Poe's Journal Entry
Daevien did not stir. I am not sure why he has slept so long, what is going on? I wasn’t going to wake him…and I know he didn’t ask for me…that says a lot, right? So I left the ship to make a quick delivery up to Fallgourd. Rather forward Hyur approached me and called me a ‘moonlit rose’. Perhaps those sweet lines work on other females. But…it won’t with me. I look at their actions…and actions sure say a lot, don’t they?Interesting that as I approached the inn to drop off the herbs I saw Lina. Lina?? Turns out she had been hiding to keep away from Carter. We chatted while I drank my tea. I felt bad, Lina looked lonely, bored perhaps? I want to help with the Carter situation, but I don’t think anyone thinks I would be helpful. Oddly enough, as we sat, it dawned on me Lina was wearing Ace’s shirt….This is proof I have been in the clouds. Lina….was wearing Ace’s shirt. His shirt! I thought something was going on at the masquerade and now she is in his clothing? I wanted to press her for information but held off. I know I am too curious and it isn’t my business.

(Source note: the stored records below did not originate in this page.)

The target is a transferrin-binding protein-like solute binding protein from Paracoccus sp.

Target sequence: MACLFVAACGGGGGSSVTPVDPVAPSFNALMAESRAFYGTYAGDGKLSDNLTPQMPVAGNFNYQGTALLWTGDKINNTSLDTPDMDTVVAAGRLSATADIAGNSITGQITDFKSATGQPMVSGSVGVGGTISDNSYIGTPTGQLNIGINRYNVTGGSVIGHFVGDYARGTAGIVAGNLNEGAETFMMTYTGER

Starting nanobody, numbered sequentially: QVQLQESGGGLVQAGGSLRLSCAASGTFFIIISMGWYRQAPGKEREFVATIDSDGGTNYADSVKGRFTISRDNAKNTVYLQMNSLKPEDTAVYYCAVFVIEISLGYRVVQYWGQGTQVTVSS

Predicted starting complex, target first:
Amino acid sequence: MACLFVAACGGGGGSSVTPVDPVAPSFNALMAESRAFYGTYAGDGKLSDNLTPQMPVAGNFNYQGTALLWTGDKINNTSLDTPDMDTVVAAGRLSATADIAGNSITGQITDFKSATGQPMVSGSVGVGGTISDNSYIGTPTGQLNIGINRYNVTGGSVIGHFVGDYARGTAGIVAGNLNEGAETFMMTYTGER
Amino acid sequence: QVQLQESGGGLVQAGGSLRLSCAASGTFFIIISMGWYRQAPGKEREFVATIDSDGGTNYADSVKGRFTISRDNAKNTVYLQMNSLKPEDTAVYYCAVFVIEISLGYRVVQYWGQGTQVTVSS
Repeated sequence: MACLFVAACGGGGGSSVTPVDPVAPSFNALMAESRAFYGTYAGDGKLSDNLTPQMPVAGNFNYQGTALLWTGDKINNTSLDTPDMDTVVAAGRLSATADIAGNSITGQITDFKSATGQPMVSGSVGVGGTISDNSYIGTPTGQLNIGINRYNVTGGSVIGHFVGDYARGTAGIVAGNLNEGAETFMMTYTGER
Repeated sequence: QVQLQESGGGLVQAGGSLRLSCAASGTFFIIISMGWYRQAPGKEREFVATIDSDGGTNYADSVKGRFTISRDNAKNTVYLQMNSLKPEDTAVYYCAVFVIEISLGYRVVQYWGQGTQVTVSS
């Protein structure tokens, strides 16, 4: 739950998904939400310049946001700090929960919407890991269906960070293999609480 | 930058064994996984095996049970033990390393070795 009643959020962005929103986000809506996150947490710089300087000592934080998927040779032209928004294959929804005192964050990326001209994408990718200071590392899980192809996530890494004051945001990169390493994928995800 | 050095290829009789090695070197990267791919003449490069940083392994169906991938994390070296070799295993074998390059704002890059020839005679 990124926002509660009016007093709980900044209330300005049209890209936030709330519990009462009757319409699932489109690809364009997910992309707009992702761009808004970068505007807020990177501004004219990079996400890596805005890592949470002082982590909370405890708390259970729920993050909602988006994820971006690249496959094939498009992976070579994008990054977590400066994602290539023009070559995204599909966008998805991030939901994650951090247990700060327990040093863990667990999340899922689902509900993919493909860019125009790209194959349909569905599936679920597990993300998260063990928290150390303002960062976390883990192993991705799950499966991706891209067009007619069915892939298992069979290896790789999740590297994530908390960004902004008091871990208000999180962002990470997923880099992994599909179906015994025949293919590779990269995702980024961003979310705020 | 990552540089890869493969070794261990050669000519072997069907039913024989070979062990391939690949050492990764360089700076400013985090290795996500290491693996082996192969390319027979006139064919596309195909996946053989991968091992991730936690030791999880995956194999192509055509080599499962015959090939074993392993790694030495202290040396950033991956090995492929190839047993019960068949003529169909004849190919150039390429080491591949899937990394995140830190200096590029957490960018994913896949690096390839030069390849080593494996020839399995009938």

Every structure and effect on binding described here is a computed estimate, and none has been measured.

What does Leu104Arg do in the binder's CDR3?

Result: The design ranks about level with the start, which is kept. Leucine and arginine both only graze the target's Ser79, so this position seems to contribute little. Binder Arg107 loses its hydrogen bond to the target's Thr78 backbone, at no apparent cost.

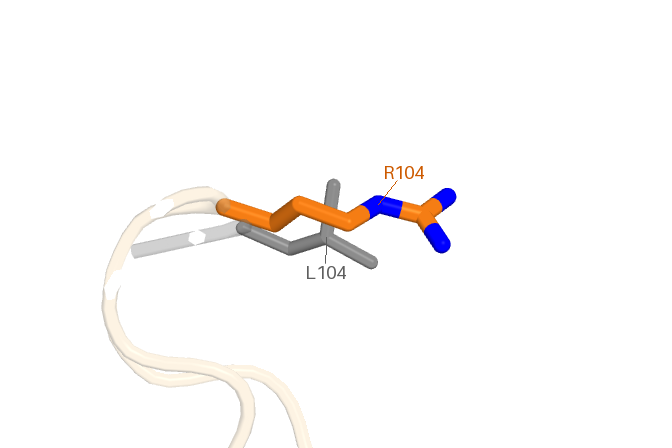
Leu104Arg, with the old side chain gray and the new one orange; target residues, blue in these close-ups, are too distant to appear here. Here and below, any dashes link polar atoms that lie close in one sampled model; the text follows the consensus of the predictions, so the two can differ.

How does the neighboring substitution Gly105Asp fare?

I feel like I need a night to run away, a girl night where I can cry on a shoulder. Rose has been busy, she is who I would turn to. I may go speak to Ace, but…I know he has a lot on his mind and he seemed so tired when I last spoke with him. I am confused by Daevien’s actions as of late. Busy, gone…he leaves as soon as he is back. I suppose that is message enough, right? I would talk to Lina about it, but she has her own stuff going on and S’anhu…well, S’anhu has more important things to focus on.

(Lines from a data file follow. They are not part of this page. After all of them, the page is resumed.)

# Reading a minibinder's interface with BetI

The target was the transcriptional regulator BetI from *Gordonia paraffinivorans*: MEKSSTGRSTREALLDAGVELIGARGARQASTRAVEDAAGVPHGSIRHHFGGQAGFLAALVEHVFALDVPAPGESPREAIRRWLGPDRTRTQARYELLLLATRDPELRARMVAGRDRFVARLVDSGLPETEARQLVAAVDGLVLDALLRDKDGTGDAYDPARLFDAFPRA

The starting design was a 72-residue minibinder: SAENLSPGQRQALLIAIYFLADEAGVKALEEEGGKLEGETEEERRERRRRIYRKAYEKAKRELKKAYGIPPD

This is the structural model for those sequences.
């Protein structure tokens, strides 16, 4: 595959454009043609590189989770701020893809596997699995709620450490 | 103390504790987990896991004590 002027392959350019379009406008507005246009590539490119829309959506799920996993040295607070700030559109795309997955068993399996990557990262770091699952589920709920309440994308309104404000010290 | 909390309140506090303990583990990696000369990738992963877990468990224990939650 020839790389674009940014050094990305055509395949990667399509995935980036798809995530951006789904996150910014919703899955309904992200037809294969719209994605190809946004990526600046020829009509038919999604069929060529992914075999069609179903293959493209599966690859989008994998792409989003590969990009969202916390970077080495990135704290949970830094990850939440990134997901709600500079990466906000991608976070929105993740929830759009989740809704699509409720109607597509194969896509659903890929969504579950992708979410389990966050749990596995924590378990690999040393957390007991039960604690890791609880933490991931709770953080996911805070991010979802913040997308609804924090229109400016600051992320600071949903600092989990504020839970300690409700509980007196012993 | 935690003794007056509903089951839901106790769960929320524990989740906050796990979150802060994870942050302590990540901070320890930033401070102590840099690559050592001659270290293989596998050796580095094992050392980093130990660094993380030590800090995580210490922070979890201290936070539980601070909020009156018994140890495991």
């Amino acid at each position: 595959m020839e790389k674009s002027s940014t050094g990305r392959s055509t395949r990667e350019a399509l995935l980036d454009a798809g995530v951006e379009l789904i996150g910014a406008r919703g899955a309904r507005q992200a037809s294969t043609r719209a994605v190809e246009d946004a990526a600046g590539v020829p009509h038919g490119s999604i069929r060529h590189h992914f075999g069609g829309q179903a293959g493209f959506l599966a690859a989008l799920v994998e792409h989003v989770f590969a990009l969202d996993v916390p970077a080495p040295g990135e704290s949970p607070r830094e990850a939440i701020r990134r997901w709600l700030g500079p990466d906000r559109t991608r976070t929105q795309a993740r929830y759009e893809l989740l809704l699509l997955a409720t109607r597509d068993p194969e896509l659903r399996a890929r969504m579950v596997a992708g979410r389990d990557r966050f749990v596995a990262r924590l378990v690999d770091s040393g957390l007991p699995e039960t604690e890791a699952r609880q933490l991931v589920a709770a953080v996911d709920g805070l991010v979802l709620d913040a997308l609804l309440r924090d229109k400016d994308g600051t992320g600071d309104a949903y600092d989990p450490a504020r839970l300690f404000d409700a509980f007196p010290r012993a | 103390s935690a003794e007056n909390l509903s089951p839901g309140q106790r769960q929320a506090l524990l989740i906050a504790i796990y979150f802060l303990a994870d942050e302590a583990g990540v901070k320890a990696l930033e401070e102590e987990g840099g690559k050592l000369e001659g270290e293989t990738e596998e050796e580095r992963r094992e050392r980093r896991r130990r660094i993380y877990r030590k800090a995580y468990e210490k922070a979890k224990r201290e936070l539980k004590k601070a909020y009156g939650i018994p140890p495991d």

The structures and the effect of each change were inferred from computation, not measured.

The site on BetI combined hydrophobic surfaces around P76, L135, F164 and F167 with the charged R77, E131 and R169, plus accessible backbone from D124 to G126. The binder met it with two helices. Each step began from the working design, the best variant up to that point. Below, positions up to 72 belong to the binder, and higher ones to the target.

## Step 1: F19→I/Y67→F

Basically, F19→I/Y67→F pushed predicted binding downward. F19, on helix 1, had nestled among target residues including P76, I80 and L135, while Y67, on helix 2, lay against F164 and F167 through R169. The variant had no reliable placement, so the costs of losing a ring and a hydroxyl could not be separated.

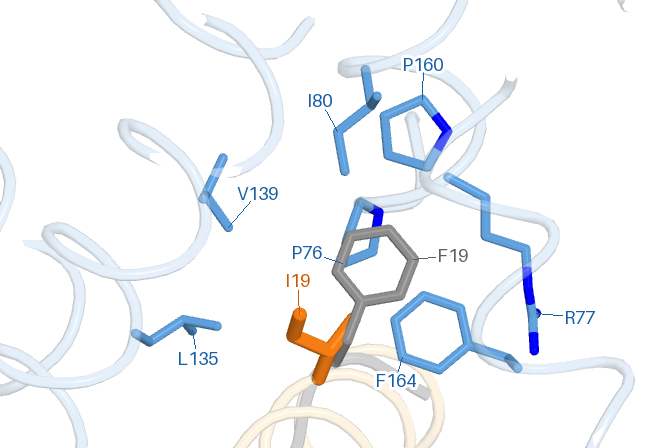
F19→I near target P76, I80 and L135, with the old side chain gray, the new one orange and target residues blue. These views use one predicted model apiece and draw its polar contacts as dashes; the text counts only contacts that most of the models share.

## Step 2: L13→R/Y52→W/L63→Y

Before I returned to the ship, I stopped by to see Relan. He simply held me in his arms as I cried…I shouldn’t have, but I couldn’t help it. I remember him simply rubbing my back and patting my head. Told me life was never easy or simple. It’s funny how we all used to gather at the wayward point and I felt like things were good. So much has happened, it feels fractured. It’s amazing how lonely one can feel…even while in a group.